Where a line of the records contains the word "well", show that line.

* RECORDED DATA
####

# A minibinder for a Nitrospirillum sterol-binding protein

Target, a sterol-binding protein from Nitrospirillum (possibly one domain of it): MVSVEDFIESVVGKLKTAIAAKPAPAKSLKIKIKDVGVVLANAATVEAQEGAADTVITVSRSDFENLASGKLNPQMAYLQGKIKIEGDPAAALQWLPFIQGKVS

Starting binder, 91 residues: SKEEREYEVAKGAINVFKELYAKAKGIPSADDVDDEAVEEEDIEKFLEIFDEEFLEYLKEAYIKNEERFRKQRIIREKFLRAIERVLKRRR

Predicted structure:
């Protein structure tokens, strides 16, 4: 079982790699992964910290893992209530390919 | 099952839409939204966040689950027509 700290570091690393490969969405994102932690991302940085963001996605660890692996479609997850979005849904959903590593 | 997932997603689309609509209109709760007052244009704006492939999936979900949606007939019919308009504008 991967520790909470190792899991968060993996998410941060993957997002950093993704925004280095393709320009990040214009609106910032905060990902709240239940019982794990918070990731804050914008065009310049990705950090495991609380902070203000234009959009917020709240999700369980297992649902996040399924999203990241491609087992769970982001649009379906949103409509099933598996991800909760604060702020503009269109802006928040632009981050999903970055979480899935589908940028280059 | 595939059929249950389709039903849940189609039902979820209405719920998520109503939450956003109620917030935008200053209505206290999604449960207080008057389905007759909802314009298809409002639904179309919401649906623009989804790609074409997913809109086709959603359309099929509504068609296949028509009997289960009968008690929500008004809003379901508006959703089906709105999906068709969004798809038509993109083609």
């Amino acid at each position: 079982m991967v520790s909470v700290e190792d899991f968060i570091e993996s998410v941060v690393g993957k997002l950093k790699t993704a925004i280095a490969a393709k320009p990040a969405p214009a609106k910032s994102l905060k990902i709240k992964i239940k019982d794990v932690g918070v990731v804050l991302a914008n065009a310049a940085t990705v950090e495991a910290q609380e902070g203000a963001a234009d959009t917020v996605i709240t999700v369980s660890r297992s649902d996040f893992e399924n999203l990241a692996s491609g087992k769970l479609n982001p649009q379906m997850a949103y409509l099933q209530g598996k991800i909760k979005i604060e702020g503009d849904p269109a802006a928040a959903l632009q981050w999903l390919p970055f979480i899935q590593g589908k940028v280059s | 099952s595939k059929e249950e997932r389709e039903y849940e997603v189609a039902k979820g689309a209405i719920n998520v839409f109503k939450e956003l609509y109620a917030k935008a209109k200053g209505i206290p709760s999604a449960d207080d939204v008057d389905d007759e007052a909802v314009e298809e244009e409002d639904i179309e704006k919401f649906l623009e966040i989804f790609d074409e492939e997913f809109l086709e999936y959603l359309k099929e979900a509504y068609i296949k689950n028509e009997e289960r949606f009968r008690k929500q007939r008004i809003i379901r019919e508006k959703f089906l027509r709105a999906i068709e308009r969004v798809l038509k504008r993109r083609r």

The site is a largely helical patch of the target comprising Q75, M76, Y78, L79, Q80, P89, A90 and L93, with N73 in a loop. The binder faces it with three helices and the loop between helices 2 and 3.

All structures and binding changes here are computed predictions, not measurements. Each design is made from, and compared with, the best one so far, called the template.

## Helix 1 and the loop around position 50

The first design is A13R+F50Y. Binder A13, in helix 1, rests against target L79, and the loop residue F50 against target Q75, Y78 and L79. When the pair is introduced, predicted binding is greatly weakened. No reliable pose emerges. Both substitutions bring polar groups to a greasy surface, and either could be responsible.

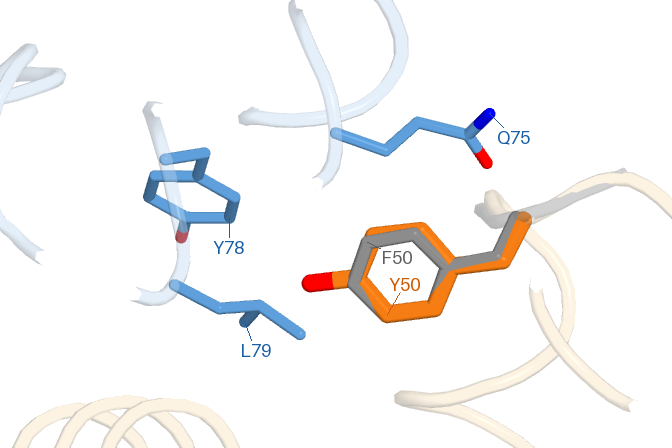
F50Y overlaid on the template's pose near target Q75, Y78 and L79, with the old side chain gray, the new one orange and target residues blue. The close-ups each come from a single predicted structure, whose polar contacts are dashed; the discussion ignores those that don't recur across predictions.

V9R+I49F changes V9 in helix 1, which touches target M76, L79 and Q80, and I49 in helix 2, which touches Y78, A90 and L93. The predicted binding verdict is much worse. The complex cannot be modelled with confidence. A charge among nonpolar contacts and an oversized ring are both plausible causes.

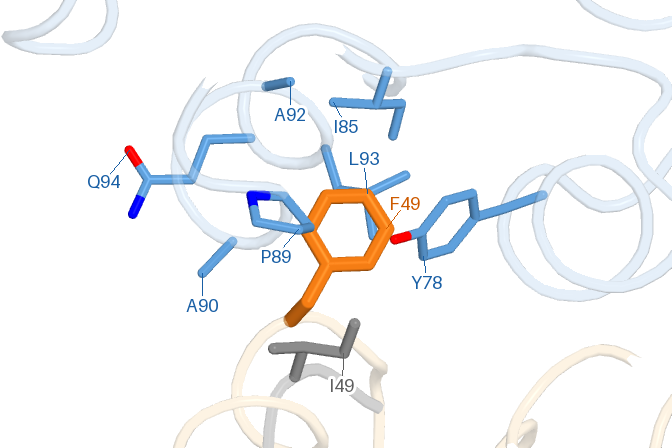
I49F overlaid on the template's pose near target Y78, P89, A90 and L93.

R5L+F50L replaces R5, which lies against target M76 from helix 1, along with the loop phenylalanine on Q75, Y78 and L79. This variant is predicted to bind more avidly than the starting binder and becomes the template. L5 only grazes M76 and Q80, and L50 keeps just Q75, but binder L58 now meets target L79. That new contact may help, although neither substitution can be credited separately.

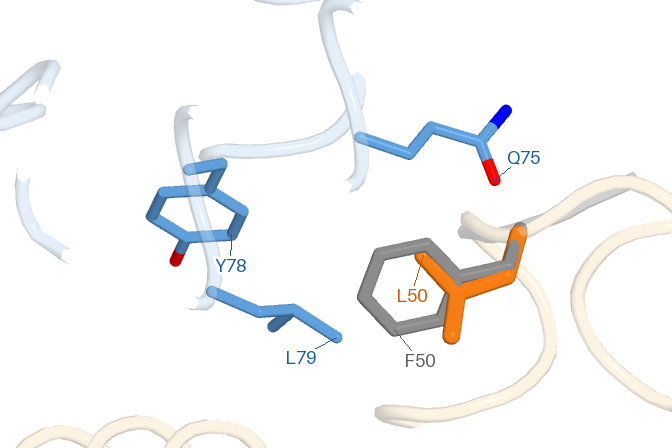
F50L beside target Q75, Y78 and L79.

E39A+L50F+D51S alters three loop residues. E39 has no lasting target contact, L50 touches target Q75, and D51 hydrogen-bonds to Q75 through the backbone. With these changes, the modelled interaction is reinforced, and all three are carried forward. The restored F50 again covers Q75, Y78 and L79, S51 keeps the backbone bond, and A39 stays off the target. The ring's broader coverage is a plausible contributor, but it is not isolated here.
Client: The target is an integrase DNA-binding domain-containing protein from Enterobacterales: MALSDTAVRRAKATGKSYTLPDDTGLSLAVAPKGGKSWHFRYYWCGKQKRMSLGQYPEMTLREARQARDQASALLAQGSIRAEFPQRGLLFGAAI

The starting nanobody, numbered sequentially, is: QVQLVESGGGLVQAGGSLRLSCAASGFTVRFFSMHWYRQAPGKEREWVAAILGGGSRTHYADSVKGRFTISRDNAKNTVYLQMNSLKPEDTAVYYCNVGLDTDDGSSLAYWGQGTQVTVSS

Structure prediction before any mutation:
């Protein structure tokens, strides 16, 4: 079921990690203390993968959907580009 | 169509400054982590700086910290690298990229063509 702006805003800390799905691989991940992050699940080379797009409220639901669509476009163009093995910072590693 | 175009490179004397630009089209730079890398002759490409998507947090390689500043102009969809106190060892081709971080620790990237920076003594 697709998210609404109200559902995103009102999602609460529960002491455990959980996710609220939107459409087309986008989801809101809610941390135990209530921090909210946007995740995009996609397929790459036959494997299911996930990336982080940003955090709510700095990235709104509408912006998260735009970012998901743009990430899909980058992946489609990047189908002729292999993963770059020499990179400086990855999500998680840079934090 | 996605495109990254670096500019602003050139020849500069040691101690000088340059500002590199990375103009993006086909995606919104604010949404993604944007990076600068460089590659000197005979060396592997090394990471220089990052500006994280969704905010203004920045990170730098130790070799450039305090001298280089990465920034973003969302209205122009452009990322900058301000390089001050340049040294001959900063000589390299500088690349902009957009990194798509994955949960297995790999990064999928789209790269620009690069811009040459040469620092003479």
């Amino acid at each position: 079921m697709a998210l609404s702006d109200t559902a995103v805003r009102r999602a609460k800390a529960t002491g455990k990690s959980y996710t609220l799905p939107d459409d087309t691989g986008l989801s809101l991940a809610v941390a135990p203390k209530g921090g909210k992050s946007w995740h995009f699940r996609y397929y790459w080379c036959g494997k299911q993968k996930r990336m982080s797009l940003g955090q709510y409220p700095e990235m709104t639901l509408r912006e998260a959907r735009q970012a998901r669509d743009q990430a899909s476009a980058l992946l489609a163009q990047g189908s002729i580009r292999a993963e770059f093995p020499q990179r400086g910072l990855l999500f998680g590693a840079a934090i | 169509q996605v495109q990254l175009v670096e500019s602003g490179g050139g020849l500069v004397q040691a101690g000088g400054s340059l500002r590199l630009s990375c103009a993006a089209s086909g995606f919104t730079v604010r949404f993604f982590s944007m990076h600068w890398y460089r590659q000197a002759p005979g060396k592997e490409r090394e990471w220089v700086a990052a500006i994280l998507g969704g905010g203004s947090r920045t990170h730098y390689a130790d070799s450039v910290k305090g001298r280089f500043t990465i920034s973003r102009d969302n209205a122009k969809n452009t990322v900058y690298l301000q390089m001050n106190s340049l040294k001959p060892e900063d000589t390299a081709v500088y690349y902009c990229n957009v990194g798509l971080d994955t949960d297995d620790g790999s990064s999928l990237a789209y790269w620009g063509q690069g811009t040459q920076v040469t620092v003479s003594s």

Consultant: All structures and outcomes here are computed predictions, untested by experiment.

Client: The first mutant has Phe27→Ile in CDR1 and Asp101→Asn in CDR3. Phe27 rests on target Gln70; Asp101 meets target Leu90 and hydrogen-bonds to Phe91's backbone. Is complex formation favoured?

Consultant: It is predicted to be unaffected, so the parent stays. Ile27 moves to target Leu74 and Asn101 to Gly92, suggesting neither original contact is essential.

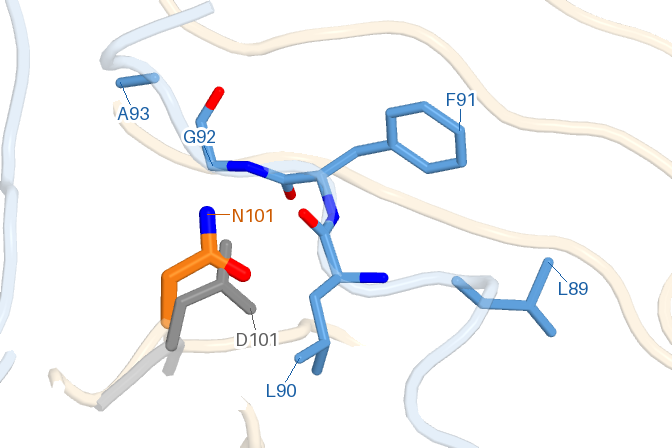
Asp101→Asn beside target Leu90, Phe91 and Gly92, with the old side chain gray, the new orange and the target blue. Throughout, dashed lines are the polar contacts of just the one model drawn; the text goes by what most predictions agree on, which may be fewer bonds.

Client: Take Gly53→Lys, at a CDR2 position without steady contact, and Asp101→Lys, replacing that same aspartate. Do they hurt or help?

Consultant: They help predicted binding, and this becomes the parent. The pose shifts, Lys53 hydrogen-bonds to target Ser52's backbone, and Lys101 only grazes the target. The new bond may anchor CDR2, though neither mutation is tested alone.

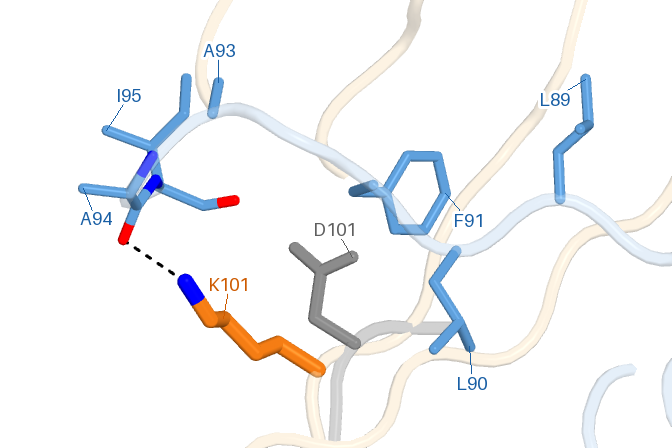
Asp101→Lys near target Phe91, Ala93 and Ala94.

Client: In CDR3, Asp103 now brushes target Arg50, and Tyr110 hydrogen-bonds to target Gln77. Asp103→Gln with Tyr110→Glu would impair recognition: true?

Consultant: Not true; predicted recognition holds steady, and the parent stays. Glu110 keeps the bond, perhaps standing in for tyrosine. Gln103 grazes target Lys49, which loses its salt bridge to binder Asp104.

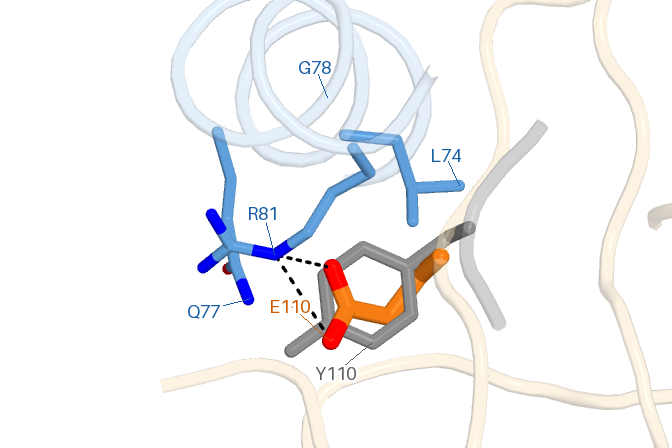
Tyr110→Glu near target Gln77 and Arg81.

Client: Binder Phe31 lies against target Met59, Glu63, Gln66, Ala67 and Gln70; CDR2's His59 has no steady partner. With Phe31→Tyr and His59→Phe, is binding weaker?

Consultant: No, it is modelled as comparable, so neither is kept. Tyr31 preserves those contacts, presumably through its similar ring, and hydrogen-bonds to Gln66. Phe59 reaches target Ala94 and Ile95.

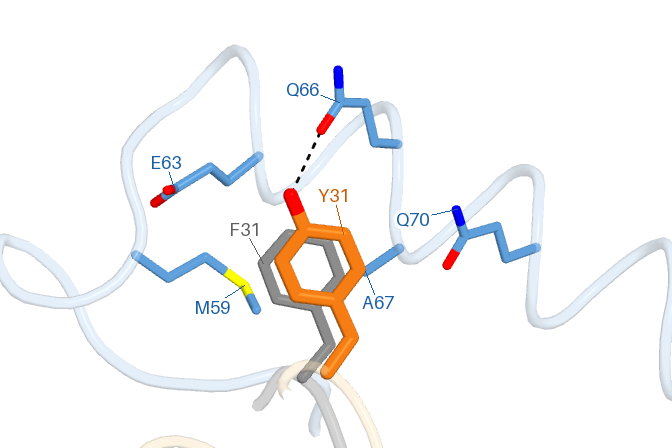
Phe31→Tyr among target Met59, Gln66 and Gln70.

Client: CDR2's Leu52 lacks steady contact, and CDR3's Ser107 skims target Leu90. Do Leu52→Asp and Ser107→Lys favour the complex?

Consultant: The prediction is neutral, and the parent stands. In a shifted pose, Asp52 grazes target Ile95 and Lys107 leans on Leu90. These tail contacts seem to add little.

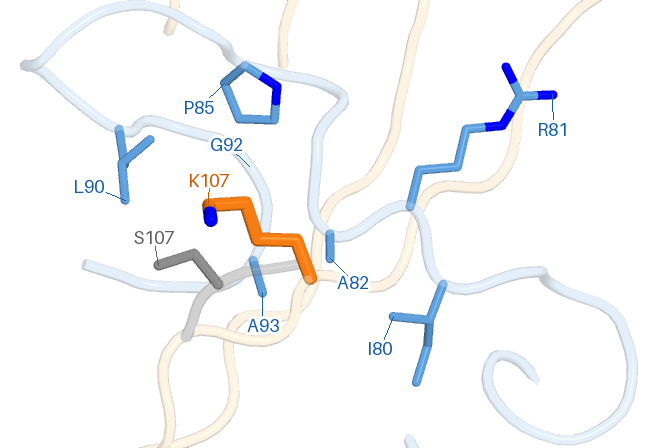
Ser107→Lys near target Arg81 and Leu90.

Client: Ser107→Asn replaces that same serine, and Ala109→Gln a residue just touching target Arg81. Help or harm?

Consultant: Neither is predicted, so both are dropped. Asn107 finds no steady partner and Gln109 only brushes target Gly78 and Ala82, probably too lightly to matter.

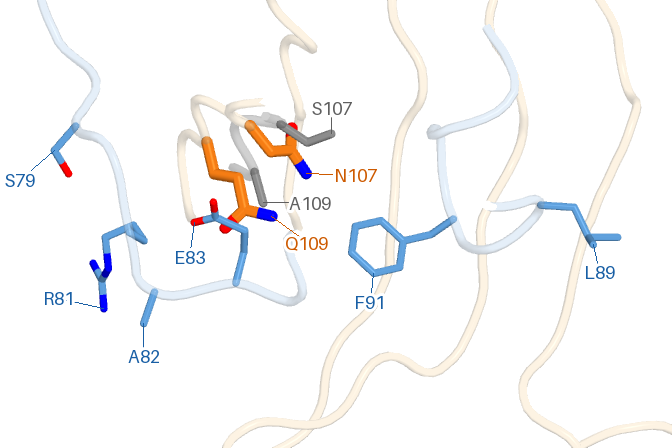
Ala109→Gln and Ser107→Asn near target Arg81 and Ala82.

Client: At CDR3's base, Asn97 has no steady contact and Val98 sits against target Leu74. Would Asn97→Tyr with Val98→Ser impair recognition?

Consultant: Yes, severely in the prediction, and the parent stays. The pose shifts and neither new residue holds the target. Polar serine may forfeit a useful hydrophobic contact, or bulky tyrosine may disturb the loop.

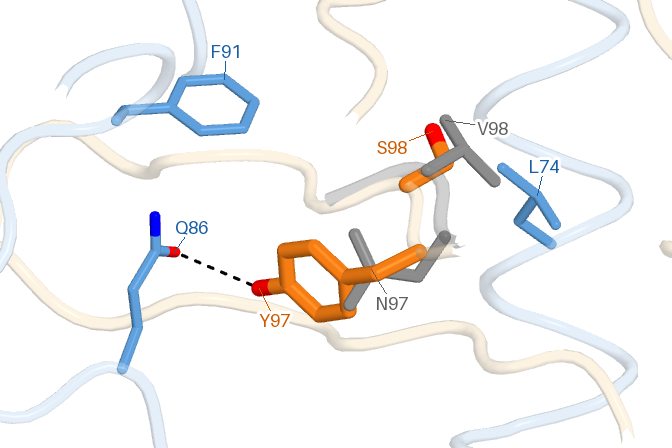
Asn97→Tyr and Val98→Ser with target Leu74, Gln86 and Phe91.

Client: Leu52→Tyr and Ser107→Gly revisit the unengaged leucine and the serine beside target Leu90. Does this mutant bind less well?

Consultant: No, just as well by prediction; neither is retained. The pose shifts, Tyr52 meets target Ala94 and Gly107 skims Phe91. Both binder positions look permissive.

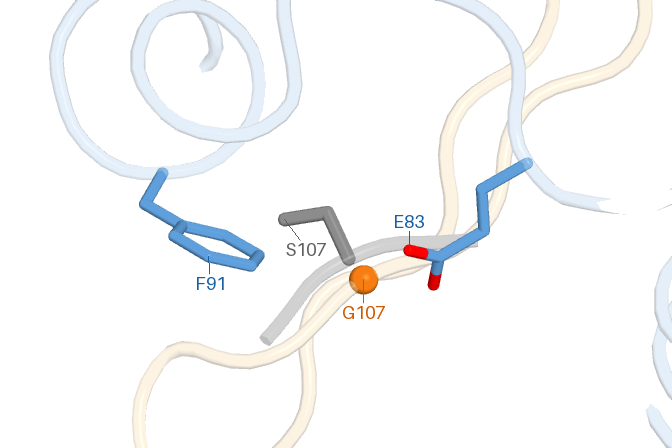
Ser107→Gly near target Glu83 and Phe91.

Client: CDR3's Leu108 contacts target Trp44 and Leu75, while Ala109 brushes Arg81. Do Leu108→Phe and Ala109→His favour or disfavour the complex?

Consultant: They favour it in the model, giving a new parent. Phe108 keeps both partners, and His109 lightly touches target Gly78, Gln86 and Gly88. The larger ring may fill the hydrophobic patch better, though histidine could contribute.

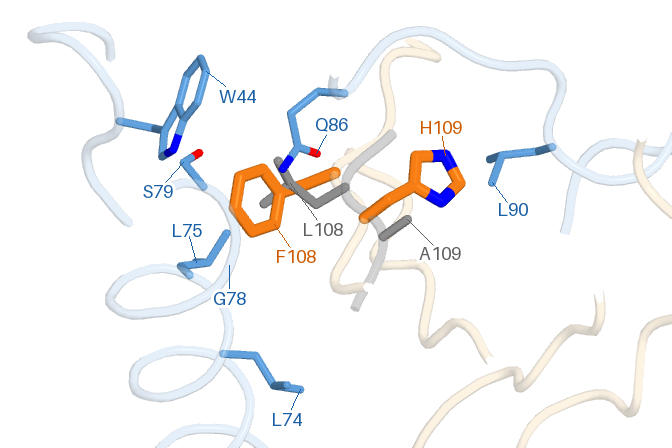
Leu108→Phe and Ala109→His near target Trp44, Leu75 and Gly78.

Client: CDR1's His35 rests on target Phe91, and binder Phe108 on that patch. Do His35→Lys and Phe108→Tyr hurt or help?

####

* SOLUTION TO THE PROBLEM
Client: Leu52→Tyr and Ser107→Gly revisit the unengaged leucine and the serine beside target Leu90. Does this mutant bind less well?
Consultant: No, just as well by prediction; neither is retained. The pose shifts, Tyr52 meets target Ala94 and Gly107 skims Phe91. Both binder positions look permissive.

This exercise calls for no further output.